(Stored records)
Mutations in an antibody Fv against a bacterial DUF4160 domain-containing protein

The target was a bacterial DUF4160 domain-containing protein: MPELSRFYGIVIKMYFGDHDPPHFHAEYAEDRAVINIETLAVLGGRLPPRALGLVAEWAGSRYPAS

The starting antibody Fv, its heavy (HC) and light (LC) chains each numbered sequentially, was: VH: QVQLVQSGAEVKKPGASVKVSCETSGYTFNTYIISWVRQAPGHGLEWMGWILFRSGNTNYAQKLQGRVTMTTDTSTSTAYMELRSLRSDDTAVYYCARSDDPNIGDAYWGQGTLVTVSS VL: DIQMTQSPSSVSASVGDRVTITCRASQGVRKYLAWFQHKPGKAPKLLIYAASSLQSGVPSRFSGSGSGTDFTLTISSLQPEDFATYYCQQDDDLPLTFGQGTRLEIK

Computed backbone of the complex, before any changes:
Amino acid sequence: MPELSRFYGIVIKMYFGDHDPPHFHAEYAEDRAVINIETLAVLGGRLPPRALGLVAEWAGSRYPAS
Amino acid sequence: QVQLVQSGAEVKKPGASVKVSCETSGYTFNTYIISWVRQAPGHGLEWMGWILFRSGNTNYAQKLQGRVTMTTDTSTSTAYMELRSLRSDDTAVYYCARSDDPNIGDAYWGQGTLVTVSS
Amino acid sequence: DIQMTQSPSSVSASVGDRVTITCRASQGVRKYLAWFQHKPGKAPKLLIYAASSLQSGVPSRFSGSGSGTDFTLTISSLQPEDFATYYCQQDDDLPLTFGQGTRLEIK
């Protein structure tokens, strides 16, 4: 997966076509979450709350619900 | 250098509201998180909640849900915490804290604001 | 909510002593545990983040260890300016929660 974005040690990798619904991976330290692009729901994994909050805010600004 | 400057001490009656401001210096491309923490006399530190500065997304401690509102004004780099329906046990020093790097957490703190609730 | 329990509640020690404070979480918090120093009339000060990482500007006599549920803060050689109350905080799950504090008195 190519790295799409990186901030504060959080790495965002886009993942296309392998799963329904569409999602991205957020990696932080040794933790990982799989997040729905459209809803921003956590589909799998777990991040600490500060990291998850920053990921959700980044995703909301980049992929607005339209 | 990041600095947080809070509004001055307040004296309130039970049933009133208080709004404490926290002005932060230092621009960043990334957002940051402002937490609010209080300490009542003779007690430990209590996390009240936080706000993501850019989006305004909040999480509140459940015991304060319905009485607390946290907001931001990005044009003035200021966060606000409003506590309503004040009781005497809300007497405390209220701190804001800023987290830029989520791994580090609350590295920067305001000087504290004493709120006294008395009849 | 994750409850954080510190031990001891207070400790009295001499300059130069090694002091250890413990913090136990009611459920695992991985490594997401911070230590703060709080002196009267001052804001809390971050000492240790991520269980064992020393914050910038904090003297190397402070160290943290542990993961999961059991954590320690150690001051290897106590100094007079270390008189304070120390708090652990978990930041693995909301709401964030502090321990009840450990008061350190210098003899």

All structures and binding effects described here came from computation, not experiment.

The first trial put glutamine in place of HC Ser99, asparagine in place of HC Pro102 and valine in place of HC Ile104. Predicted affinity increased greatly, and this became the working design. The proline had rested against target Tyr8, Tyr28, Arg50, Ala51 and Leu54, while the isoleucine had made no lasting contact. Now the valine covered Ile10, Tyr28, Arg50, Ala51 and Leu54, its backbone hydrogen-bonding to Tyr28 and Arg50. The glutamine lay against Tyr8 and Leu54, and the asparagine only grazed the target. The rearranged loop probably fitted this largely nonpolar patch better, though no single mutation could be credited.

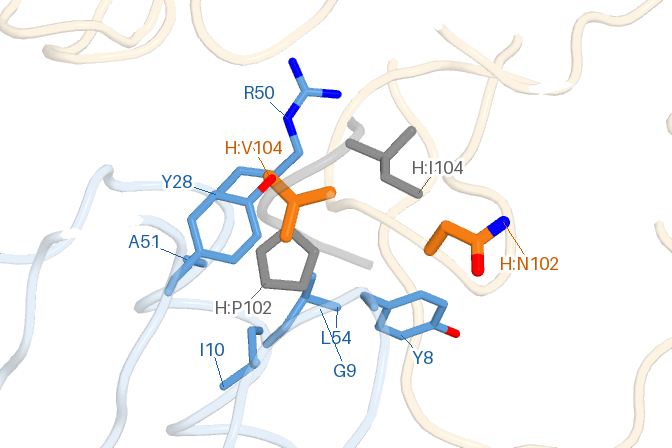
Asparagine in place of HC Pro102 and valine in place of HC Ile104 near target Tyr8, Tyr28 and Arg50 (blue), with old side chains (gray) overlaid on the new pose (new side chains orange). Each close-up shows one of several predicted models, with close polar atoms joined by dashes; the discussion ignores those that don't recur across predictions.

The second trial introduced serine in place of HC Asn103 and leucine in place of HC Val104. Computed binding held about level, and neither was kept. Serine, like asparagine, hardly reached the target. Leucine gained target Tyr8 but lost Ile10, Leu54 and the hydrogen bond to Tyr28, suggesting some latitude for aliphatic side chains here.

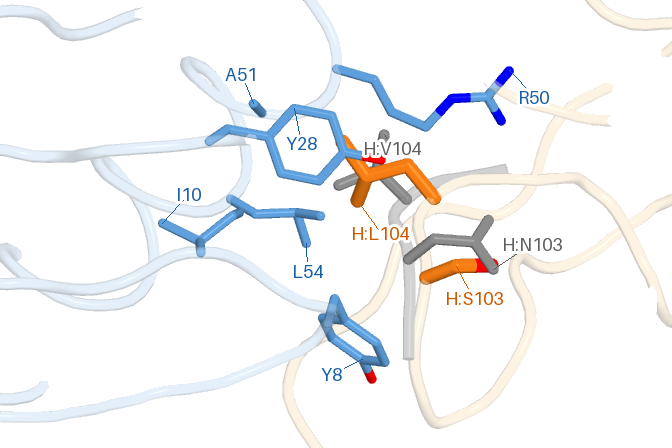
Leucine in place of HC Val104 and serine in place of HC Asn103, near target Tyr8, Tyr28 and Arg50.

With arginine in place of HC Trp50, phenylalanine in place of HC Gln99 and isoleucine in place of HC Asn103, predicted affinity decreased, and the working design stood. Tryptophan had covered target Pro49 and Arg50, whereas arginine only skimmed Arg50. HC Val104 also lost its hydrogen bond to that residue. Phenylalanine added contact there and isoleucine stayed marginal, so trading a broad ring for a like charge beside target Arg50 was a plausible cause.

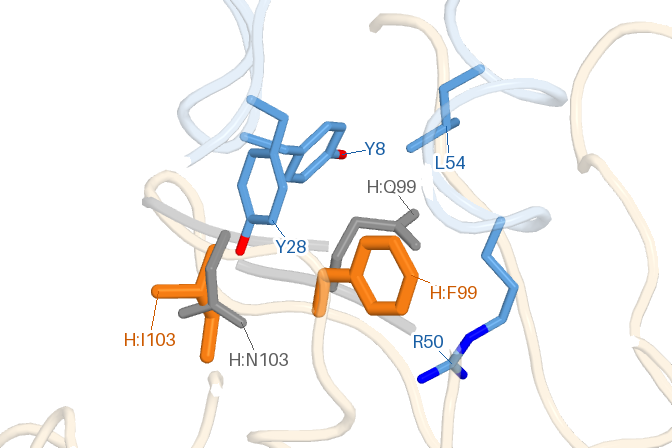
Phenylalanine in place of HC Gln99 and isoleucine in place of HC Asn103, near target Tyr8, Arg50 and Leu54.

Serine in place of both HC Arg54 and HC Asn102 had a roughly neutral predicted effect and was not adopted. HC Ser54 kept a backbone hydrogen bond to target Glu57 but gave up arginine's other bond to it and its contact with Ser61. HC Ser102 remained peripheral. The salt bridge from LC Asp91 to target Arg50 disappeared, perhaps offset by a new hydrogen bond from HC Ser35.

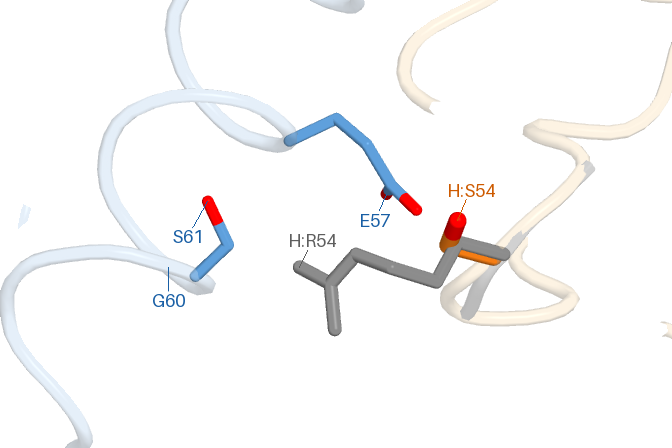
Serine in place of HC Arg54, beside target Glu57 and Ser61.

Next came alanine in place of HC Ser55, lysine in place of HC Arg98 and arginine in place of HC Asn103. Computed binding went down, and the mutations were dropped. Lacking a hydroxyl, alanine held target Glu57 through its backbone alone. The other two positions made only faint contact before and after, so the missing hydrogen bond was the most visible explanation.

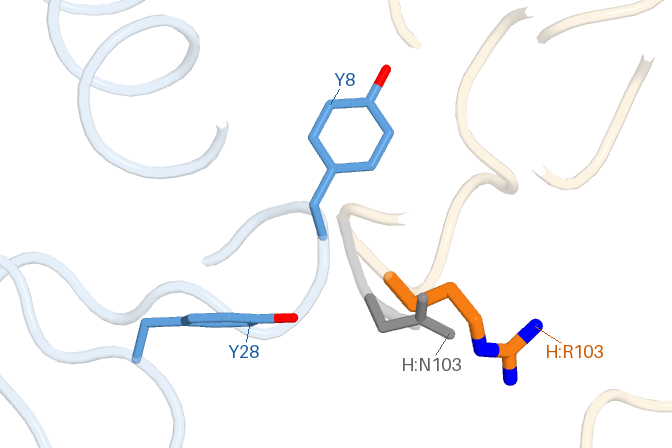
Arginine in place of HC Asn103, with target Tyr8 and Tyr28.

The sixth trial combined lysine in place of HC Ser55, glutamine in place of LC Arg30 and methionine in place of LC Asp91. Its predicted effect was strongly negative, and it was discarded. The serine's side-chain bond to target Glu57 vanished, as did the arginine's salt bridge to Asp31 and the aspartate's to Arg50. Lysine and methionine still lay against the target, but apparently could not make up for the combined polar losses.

ASSIGNMENT —
Whenever a line above includes "MPELSRFYGIVIKMYFGDHDPPHFHAEYAEDRAVINIETLAVLGGRLPPRALGLVAEWAGSRYPAS", copy it in full.

ANSWER BELOW —
The target was a bacterial DUF4160 domain-containing protein: MPELSRFYGIVIKMYFGDHDPPHFHAEYAEDRAVINIETLAVLGGRLPPRALGLVAEWAGSRYPAS
Amino acid sequence: MPELSRFYGIVIKMYFGDHDPPHFHAEYAEDRAVINIETLAVLGGRLPPRALGLVAEWAGSRYPAS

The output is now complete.